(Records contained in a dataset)

•••

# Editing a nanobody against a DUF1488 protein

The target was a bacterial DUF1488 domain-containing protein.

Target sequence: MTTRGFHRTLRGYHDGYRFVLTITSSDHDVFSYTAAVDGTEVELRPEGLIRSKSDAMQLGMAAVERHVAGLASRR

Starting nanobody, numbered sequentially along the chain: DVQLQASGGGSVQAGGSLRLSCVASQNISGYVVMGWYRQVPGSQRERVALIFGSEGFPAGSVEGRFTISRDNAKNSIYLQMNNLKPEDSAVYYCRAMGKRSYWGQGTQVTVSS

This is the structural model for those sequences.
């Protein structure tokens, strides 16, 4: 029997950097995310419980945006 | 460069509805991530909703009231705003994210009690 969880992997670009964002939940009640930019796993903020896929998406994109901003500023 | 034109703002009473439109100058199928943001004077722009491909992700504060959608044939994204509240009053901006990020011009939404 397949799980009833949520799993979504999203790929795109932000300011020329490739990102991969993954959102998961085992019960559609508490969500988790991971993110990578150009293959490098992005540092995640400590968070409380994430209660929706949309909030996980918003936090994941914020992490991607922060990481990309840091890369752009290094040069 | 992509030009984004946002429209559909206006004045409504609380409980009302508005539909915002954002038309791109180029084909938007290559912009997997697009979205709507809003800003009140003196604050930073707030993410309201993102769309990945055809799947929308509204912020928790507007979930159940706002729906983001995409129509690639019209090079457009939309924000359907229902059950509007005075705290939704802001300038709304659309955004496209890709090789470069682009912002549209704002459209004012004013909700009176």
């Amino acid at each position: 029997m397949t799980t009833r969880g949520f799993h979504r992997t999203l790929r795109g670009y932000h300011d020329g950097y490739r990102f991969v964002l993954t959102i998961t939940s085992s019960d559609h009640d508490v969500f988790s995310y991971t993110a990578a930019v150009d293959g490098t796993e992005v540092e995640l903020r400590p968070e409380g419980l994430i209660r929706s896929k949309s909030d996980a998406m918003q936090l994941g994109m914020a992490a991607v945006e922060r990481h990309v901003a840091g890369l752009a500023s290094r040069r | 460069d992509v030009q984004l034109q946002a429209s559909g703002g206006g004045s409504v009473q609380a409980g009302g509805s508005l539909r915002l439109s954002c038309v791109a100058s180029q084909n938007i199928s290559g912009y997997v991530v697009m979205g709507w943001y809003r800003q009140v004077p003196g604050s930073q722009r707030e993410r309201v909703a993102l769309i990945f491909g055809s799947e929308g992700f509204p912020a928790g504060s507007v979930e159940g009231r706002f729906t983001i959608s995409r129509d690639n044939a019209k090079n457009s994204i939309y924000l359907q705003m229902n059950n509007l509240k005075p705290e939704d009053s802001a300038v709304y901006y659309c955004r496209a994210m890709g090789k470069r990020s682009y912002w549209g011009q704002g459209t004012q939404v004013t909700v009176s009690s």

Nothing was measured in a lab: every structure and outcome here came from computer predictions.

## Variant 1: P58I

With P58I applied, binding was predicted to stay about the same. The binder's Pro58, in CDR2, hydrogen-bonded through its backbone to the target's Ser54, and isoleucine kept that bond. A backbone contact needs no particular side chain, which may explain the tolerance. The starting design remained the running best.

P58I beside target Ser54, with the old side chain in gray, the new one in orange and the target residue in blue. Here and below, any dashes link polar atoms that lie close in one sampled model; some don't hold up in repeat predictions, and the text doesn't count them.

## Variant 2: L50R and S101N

•••

Task details: Would you please repeat all the entries exactly as written?

Exercise answer:
# Editing a nanobody against a DUF1488 protein

The target was a bacterial DUF1488 domain-containing protein.

Target sequence: MTTRGFHRTLRGYHDGYRFVLTITSSDHDVFSYTAAVDGTEVELRPEGLIRSKSDAMQLGMAAVERHVAGLASRR

Starting nanobody, numbered sequentially along the chain: DVQLQASGGGSVQAGGSLRLSCVASQNISGYVVMGWYRQVPGSQRERVALIFGSEGFPAGSVEGRFTISRDNAKNSIYLQMNNLKPEDSAVYYCRAMGKRSYWGQGTQVTVSS

This is the structural model for those sequences.
């Protein structure tokens, strides 16, 4: 029997950097995310419980945006 | 460069509805991530909703009231705003994210009690 969880992997670009964002939940009640930019796993903020896929998406994109901003500023 | 034109703002009473439109100058199928943001004077722009491909992700504060959608044939994204509240009053901006990020011009939404 397949799980009833949520799993979504999203790929795109932000300011020329490739990102991969993954959102998961085992019960559609508490969500988790991971993110990578150009293959490098992005540092995640400590968070409380994430209660929706949309909030996980918003936090994941914020992490991607922060990481990309840091890369752009290094040069 | 992509030009984004946002429209559909206006004045409504609380409980009302508005539909915002954002038309791109180029084909938007290559912009997997697009979205709507809003800003009140003196604050930073707030993410309201993102769309990945055809799947929308509204912020928790507007979930159940706002729906983001995409129509690639019209090079457009939309924000359907229902059950509007005075705290939704802001300038709304659309955004496209890709090789470069682009912002549209704002459209004012004013909700009176």
């Amino acid at each position: 029997m397949t799980t009833r969880g949520f799993h979504r992997t999203l790929r795109g670009y932000h300011d020329g950097y490739r990102f991969v964002l993954t959102i998961t939940s085992s019960d559609h009640d508490v969500f988790s995310y991971t993110a990578a930019v150009d293959g490098t796993e992005v540092e995640l903020r400590p968070e409380g419980l994430i209660r929706s896929k949309s909030d996980a998406m918003q936090l994941g994109m914020a992490a991607v945006e922060r990481h990309v901003a840091g890369l752009a500023s290094r040069r | 460069d992509v030009q984004l034109q946002a429209s559909g703002g206006g004045s409504v009473q609380a409980g009302g509805s508005l539909r915002l439109s954002c038309v791109a100058s180029q084909n938007i199928s290559g912009y997997v991530v697009m979205g709507w943001y809003r800003q009140v004077p003196g604050s930073q722009r707030e993410r309201v909703a993102l769309i990945f491909g055809s799947e929308g992700f509204p912020a928790g504060s507007v979930e159940g009231r706002f729906t983001i959608s995409r129509d690639n044939a019209k090079n457009s994204i939309y924000l359907q705003m229902n059950n509007l509240k005075p705290e939704d009053s802001a300038v709304y901006y659309c955004r496209a994210m890709g090789k470069r990020s682009y912002w549209g011009q704002g459209t004012q939404v004013t909700v009176s009690s």

Nothing was measured in a lab: every structure and outcome here came from computer predictions.

## Variant 1: P58I

With P58I applied, binding was predicted to stay about the same. The binder's Pro58, in CDR2, hydrogen-bonded through its backbone to the target's Ser54, and isoleucine kept that bond. A backbone contact needs no particular side chain, which may explain the tolerance. The starting design remained the running best.

P58I beside target Ser54, with the old side chain in gray, the new one in orange and the target residue in blue. Here and below, any dashes link polar atoms that lie close in one sampled model; some don't hold up in repeat predictions, and the text doesn't count them.

## Variant 2: L50R and S101N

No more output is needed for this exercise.